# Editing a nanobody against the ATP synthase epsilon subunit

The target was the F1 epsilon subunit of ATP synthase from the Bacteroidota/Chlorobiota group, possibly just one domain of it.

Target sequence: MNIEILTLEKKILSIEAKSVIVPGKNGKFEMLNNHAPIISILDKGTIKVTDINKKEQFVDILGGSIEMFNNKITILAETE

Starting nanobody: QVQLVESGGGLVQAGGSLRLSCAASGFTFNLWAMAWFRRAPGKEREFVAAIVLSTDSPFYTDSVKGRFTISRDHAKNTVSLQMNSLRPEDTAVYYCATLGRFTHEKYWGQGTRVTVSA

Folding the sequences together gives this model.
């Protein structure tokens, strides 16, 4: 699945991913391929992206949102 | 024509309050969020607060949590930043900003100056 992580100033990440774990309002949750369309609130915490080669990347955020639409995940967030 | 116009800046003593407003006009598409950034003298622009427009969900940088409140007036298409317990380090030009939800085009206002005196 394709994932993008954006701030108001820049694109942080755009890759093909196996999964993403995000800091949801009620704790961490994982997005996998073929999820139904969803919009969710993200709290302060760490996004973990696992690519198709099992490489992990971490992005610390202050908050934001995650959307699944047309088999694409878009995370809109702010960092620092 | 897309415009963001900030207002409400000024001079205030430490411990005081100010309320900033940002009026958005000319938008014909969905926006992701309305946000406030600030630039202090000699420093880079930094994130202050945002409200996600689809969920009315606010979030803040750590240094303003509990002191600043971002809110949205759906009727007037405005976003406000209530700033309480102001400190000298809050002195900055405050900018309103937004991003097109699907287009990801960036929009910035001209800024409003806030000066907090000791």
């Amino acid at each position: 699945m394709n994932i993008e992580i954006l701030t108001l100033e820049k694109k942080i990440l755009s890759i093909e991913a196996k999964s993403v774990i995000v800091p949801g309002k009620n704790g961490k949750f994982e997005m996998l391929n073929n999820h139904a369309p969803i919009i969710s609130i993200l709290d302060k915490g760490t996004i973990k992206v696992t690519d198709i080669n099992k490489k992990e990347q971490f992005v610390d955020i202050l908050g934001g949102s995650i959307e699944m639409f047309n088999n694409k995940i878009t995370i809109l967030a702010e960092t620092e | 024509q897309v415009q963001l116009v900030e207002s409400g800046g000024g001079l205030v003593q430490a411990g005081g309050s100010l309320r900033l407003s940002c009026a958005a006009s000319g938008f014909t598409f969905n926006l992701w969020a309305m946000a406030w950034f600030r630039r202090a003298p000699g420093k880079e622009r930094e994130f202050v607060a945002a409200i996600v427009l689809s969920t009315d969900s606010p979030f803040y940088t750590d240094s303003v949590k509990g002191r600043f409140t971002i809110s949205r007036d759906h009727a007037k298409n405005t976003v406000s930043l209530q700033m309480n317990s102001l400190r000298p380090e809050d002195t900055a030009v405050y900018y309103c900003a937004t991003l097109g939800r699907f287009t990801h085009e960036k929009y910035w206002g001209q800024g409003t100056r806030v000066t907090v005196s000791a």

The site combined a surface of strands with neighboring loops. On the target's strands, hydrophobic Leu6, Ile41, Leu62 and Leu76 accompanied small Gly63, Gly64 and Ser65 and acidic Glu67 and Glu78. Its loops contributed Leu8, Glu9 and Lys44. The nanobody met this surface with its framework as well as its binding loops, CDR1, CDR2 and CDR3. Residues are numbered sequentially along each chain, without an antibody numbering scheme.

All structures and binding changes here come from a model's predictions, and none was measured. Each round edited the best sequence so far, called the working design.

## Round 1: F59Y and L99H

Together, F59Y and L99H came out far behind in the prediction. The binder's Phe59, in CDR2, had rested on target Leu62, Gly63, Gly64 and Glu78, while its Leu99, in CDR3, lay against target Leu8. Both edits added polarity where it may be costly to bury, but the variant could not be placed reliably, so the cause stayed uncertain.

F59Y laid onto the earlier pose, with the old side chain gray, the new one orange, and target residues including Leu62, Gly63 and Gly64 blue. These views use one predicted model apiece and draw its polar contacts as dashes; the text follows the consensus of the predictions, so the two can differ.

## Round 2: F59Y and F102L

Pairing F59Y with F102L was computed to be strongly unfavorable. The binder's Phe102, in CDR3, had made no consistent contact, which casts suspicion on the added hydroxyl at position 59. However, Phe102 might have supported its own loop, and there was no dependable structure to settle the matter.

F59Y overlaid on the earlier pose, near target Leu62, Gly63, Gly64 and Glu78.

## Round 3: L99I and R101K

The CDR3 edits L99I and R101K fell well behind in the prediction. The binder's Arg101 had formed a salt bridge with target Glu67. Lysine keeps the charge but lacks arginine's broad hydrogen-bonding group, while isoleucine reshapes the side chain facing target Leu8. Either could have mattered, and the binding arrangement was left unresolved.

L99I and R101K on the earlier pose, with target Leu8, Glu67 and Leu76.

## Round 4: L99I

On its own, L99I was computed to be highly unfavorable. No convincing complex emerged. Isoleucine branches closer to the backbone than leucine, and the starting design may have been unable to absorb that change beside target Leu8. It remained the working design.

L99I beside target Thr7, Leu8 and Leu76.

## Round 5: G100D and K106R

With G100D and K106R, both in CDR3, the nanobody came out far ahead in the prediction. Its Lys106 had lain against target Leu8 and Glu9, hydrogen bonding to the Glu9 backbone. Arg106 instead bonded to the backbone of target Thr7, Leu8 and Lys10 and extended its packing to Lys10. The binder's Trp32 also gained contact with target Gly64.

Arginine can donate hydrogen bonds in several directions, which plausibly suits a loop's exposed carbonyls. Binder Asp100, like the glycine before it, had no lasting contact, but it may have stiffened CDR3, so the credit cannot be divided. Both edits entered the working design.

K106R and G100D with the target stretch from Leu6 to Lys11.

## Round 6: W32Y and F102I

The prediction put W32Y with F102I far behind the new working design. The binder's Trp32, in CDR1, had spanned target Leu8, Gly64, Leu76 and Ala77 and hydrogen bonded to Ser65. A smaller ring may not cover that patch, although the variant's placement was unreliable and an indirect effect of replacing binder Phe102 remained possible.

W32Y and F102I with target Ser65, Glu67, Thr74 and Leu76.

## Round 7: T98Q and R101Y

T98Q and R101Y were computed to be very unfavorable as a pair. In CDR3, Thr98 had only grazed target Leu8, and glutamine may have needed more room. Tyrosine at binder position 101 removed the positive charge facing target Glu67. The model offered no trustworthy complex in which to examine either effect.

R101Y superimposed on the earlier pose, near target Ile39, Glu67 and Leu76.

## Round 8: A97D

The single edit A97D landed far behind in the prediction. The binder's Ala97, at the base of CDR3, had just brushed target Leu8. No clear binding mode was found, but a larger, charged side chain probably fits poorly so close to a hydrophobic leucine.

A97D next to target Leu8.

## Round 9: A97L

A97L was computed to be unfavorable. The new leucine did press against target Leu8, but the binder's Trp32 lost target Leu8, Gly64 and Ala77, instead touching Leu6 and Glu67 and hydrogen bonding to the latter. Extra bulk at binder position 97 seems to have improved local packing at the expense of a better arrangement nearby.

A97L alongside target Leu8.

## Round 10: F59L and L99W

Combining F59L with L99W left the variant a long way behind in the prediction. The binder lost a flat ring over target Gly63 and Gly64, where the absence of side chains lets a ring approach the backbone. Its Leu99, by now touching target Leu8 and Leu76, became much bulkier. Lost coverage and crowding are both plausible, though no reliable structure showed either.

***

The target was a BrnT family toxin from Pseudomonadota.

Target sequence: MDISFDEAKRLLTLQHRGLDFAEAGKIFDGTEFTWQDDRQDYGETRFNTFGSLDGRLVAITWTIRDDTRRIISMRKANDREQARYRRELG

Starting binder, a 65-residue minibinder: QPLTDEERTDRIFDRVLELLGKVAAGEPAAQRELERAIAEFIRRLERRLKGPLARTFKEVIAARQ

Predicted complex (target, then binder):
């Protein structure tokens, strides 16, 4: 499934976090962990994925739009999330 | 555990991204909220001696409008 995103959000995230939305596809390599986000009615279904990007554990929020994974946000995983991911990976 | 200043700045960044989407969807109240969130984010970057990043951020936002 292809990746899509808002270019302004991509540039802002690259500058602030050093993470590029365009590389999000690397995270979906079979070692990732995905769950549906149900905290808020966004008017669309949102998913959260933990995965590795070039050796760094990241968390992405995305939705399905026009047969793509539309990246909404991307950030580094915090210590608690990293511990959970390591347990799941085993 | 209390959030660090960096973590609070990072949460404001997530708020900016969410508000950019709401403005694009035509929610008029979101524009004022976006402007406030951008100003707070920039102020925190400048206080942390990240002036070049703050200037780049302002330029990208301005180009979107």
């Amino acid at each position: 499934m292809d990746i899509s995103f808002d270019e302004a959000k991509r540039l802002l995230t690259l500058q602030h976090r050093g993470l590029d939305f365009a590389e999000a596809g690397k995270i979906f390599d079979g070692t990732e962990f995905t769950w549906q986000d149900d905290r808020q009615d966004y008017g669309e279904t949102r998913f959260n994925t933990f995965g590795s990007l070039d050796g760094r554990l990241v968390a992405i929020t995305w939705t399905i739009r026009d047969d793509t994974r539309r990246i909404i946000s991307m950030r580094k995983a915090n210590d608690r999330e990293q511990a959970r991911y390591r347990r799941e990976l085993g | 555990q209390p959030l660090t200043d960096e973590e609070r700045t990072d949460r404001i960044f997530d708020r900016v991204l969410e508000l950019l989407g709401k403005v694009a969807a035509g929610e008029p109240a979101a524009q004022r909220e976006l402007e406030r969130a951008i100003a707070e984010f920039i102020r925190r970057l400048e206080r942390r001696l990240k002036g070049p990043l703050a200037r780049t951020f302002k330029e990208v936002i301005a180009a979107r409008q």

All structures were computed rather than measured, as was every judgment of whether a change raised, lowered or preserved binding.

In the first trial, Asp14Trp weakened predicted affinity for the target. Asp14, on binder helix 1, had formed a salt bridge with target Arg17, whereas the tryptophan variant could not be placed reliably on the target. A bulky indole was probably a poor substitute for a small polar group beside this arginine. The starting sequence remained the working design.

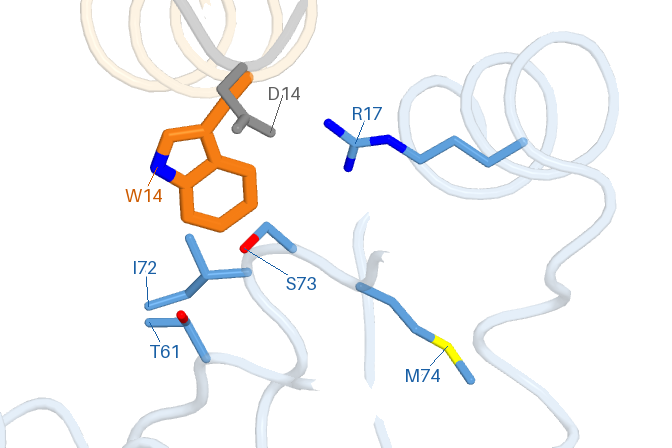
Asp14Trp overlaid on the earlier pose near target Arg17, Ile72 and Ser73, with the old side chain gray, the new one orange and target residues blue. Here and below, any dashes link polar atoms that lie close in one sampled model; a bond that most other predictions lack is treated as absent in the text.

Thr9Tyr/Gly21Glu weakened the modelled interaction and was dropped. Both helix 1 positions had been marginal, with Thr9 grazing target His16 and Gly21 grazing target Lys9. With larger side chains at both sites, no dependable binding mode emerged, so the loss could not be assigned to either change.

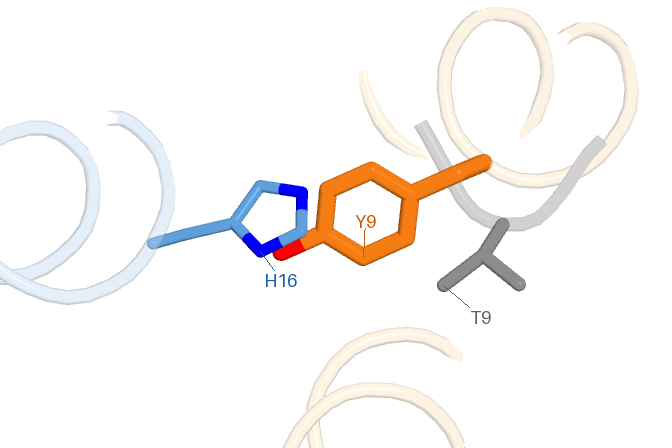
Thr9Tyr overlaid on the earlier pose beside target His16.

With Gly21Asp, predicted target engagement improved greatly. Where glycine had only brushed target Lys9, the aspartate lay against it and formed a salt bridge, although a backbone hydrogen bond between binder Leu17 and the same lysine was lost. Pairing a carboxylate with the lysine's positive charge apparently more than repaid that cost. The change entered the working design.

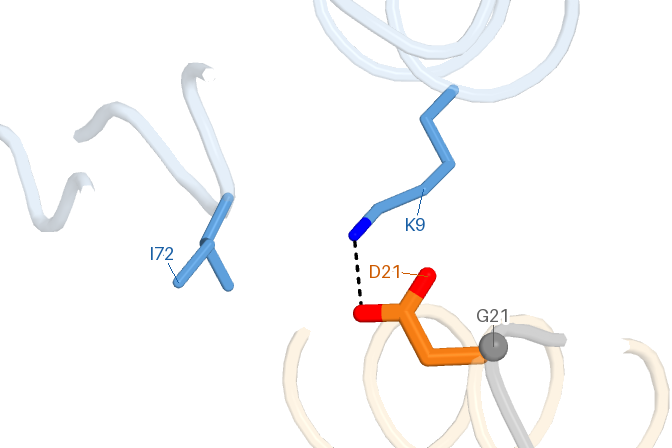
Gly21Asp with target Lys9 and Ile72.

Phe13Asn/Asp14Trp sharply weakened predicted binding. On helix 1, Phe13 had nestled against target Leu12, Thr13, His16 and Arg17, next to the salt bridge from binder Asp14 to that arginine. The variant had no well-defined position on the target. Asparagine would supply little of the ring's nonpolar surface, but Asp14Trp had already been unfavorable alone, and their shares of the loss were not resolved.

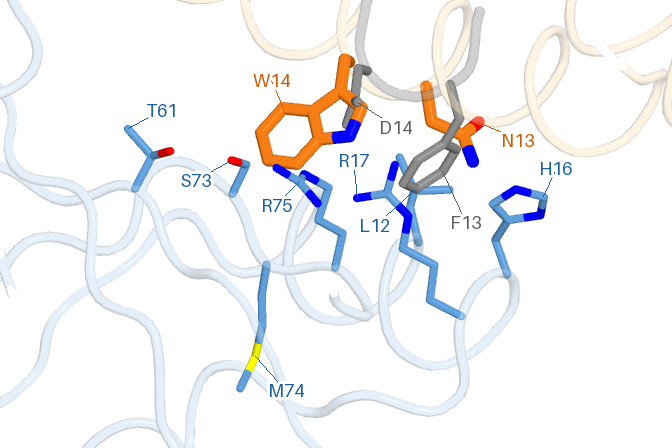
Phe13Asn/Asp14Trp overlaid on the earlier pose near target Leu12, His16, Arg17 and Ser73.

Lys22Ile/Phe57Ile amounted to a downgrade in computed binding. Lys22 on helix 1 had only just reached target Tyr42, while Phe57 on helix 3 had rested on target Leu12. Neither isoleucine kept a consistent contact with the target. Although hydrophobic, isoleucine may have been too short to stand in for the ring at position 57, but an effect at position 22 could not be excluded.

***

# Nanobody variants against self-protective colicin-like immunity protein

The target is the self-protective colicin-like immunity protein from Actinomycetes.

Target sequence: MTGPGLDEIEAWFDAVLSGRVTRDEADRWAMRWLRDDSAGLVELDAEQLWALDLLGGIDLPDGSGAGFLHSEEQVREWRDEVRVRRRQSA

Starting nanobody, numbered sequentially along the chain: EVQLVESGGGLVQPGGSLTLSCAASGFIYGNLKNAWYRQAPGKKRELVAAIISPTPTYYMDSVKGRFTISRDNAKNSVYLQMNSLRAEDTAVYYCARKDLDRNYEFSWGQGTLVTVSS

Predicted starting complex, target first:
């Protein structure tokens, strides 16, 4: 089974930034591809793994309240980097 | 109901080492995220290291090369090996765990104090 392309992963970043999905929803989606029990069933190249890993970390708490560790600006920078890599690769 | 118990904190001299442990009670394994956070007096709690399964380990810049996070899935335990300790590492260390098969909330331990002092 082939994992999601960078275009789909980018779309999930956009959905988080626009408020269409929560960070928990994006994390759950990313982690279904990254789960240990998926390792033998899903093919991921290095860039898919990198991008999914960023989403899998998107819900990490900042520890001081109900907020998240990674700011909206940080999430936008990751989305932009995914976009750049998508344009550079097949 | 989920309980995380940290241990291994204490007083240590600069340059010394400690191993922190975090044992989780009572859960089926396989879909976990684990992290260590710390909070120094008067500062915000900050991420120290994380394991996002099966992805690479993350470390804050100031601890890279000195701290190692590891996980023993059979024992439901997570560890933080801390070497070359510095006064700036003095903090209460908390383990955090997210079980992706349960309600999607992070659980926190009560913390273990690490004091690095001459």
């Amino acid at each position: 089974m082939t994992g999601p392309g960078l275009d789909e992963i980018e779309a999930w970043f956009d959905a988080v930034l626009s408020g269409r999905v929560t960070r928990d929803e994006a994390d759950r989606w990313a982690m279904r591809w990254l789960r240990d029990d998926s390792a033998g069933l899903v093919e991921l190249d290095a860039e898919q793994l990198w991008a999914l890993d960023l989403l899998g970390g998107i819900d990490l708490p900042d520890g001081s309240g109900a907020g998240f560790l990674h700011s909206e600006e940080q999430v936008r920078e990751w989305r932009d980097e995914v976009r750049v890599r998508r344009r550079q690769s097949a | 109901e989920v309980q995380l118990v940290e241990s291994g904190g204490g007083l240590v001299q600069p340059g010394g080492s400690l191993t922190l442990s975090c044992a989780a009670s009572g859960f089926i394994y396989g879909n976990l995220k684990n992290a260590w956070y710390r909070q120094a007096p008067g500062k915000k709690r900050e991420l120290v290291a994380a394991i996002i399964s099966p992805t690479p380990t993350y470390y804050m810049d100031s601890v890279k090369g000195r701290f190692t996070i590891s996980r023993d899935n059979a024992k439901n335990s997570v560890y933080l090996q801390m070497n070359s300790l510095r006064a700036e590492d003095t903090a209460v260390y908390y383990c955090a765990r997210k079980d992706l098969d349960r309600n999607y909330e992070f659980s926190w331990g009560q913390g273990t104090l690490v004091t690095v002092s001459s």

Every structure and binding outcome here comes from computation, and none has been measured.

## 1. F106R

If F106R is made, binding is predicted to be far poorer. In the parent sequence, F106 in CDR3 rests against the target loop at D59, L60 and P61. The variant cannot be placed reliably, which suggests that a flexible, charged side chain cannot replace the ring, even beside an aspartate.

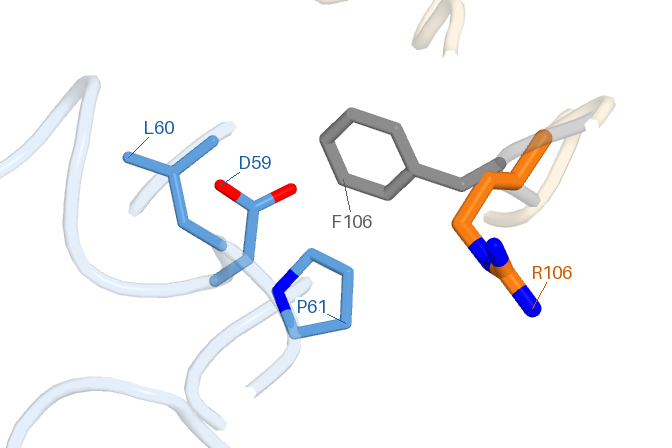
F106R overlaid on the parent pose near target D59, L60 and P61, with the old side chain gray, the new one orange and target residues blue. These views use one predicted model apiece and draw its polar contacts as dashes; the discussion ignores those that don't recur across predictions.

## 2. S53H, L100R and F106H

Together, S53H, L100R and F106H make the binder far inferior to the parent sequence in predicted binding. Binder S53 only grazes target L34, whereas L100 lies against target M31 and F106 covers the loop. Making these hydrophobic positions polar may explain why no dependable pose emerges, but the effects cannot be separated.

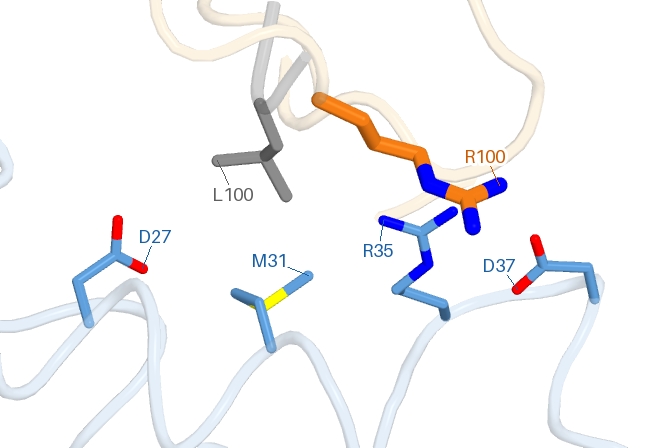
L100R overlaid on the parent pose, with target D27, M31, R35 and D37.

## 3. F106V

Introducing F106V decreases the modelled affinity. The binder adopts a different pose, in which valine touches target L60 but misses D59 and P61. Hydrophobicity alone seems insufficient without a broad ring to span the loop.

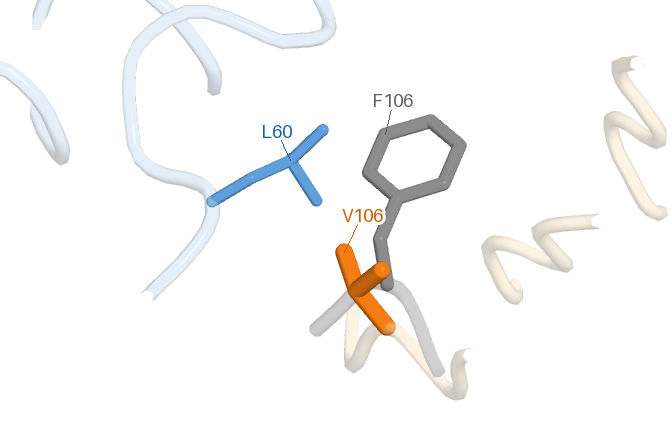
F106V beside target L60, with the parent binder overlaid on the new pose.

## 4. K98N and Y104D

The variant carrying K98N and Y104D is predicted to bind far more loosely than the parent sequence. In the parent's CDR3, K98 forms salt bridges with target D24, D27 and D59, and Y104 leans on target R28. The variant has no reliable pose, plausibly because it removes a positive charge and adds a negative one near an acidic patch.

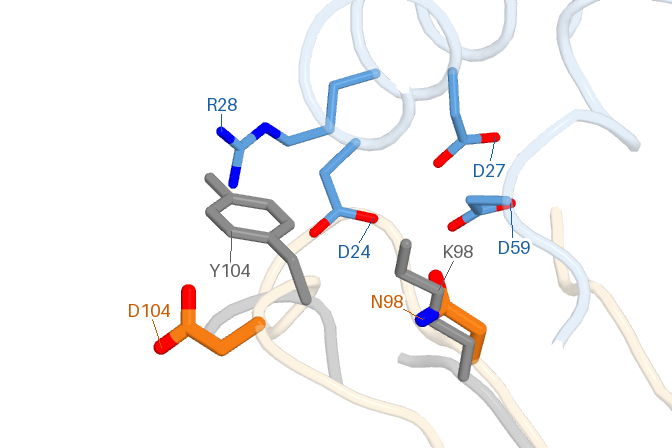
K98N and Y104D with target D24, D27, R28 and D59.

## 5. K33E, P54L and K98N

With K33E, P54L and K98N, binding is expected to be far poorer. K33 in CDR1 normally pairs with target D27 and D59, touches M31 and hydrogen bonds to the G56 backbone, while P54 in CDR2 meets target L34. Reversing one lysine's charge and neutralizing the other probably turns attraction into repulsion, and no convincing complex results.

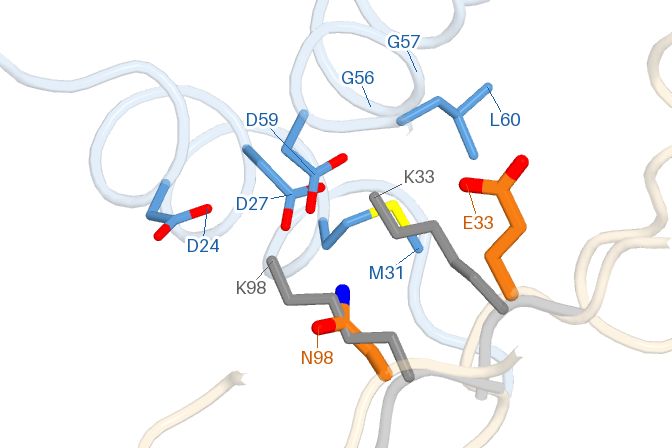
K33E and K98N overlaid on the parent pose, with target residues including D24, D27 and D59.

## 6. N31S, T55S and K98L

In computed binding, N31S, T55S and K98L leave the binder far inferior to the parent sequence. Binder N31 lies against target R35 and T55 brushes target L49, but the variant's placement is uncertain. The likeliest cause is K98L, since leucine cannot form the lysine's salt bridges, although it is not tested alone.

***

ABOUT THIS EXERCISE:
In the records above, find the line with "A97L alongside target Leu8."; write out exactly that line and each one after it, stopping after the line with "Combining F59L with".

REPLY:
A97L alongside target Leu8.

## Round 10: F59L and L99W

Combining F59L with L99W left the variant a long way behind in the prediction. The binder lost a flat ring over target Gly63 and Gly64, where the absence of side chains lets a ring approach the backbone. Its Leu99, by now touching target Leu8 and Leu76, became much bulkier. Lost coverage and crowding are both plausible, though no reliable structure showed either.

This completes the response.